Apesar da recuperação na comparação anual, o valor ficou bem abaixo do registrado no primeiro decêndio de agosto deste ano, quando foram repassados R$ 7,3 bilhões — uma queda de 35,1%.
Saiba mais
A transferência é considerada vital para o funcionamento da máquina pública local, especialmente em cidades de pequeno porte — cerca de 80% do total no país. Nestes municípios, o FPM é a principal fonte de custeio das despesas correntes, como pagamento de servidores, manutenção de escolas e unidades de saúde, além de investimentos em infraestrutura.
São Paulo e Minas Gerais lideram repasses
O estado de São Paulo recebeu o maior volume de recursos neste decêndio: R$ 584 milhões. Entre os municípios que mais se destacam estão Campinas, Bragança Paulista e Araçatuba todos com o montante de R$ 2,55 milhões.
Em Minas Gerais, que aparece logo na sequência com R$ 581 milhões, municípios como Vespasiano (R$ 2,4 milhões), Varginha (R$ 2,5 milhões) e Ubá (R$ 2,2 milhões) figuram entre os que mais receberam.
Municípios bloqueados
De acordo com o Tesouro Nacional, o bloqueio ocorre quando os municípios possuem débitos com a União, como pendências relacionadas ao Pasep, ao INSS ou à inscrição na dívida ativa.

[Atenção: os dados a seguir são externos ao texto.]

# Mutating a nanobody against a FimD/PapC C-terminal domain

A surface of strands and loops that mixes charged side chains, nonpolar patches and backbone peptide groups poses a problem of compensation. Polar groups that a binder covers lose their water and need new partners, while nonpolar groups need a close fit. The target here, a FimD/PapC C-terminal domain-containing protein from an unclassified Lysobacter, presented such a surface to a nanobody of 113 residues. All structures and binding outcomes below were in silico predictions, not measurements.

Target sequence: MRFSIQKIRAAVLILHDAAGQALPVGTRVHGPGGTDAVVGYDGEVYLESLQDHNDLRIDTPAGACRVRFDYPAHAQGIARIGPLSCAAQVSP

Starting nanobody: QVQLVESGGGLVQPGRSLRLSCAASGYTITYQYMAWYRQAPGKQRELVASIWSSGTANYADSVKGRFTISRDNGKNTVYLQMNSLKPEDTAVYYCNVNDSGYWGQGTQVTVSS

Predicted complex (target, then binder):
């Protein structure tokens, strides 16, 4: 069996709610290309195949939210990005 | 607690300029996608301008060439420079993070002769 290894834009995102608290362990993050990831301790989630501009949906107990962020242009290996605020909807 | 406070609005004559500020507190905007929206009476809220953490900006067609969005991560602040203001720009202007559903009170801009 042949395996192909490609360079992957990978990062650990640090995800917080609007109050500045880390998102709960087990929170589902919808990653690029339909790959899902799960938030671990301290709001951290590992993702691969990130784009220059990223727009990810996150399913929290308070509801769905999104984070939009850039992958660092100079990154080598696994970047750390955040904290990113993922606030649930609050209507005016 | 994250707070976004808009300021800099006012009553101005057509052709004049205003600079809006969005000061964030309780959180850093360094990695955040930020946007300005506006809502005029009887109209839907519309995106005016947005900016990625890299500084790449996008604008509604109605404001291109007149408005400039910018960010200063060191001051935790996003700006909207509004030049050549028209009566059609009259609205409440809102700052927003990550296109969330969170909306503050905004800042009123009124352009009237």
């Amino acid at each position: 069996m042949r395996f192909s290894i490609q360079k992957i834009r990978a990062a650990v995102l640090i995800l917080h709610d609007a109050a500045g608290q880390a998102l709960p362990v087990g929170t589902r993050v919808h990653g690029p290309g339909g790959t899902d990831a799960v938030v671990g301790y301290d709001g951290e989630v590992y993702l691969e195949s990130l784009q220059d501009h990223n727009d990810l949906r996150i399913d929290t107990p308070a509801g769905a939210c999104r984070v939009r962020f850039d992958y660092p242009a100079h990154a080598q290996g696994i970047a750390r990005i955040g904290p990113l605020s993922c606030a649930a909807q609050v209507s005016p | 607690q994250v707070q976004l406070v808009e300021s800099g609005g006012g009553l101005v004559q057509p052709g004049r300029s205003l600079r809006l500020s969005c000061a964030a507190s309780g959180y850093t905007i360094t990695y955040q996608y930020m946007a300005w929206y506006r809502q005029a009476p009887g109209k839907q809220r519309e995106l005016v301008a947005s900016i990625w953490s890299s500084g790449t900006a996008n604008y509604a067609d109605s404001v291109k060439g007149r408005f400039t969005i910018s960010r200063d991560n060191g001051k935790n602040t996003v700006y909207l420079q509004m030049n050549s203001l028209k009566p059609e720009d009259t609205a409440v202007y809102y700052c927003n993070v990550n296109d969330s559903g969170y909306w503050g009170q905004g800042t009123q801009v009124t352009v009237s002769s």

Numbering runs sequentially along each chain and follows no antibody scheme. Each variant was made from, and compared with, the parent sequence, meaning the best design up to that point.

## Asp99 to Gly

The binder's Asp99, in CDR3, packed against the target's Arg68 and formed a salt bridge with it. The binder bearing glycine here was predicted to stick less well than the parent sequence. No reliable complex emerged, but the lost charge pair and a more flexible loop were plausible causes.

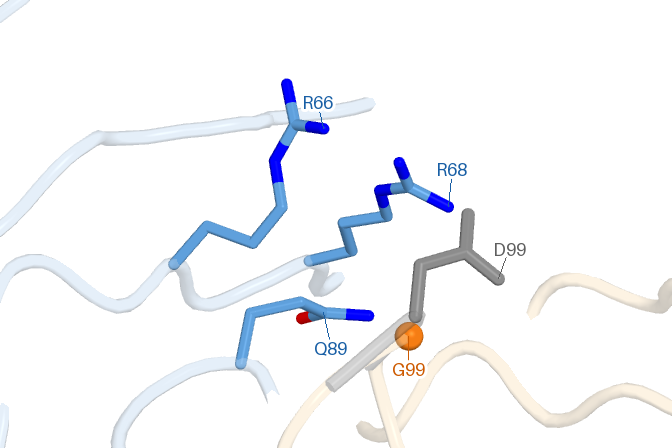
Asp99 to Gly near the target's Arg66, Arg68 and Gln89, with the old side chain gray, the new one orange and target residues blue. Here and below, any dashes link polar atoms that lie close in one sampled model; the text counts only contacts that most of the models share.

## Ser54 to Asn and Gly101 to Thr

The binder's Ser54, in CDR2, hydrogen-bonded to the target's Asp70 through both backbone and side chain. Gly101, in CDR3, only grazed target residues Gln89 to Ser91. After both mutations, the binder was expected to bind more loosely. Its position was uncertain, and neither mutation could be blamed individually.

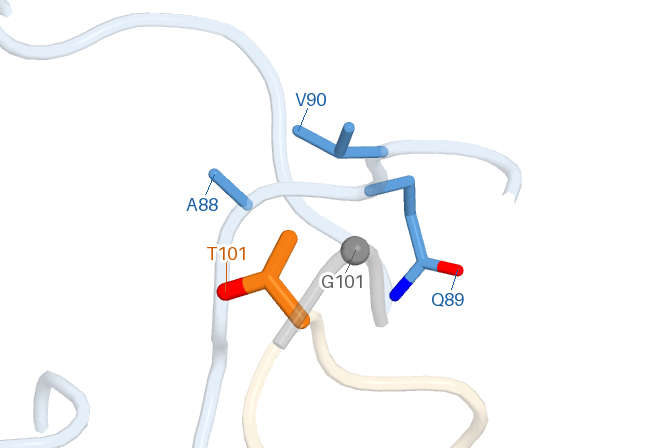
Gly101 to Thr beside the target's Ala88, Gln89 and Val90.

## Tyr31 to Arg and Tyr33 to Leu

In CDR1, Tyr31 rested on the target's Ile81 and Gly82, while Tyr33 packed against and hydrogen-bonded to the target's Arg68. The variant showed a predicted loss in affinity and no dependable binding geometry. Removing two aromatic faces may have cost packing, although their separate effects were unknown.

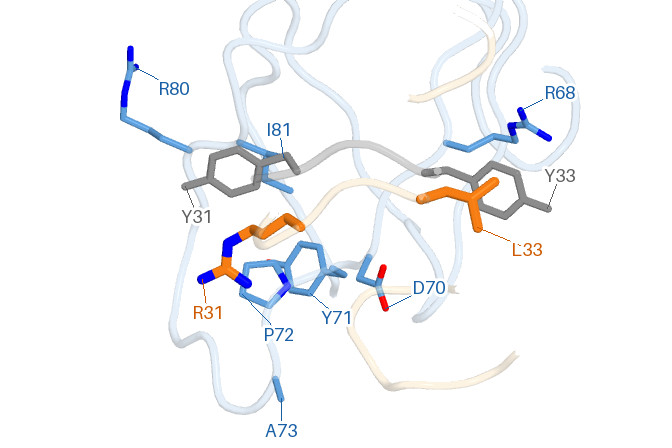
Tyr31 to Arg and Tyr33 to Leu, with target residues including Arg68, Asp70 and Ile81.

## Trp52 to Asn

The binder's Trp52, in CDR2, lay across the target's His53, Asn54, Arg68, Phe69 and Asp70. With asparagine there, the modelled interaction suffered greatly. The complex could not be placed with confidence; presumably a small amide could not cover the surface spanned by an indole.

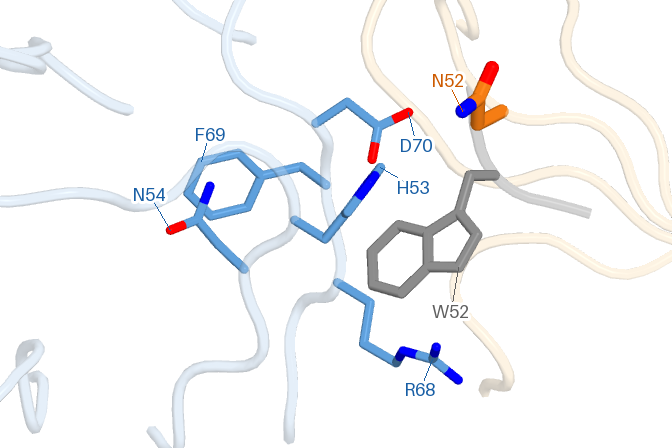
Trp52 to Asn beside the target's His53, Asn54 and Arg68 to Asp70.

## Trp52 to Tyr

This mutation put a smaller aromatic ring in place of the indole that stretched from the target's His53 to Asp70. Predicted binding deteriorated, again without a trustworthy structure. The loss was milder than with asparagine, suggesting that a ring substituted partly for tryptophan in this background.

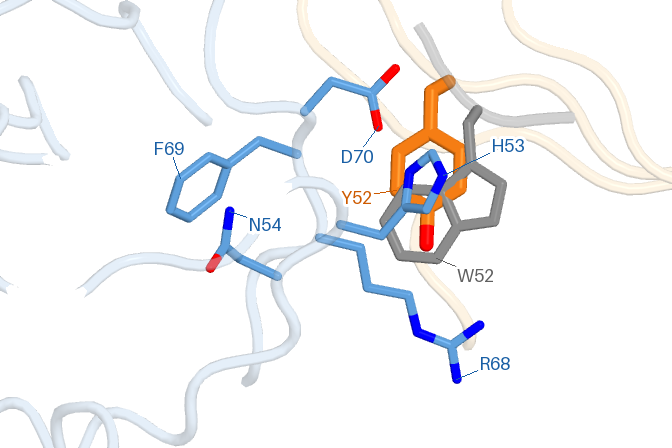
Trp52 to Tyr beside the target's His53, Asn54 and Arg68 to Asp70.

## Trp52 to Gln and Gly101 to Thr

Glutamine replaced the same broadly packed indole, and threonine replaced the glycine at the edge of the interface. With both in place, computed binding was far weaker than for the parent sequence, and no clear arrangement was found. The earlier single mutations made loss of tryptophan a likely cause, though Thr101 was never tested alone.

Para regularizar a situação e voltar a receber os recursos, as prefeituras precisam quitar ou renegociar os débitos.
O que é?
O Fundo de Participação dos Municípios é uma das principais fontes de receita das prefeituras brasileiras, especialmente das cidades de pequeno e médio porte. Ele é formado por uma parcela da arrecadação do Imposto de Renda (IR) e do Imposto sobre Produtos Industrializados (IPI), que é repassada pela União. O objetivo é reduzir desigualdades regionais e garantir recursos para serviços públicos essenciais, como saúde, educação, infraestrutura e folha de pagamento.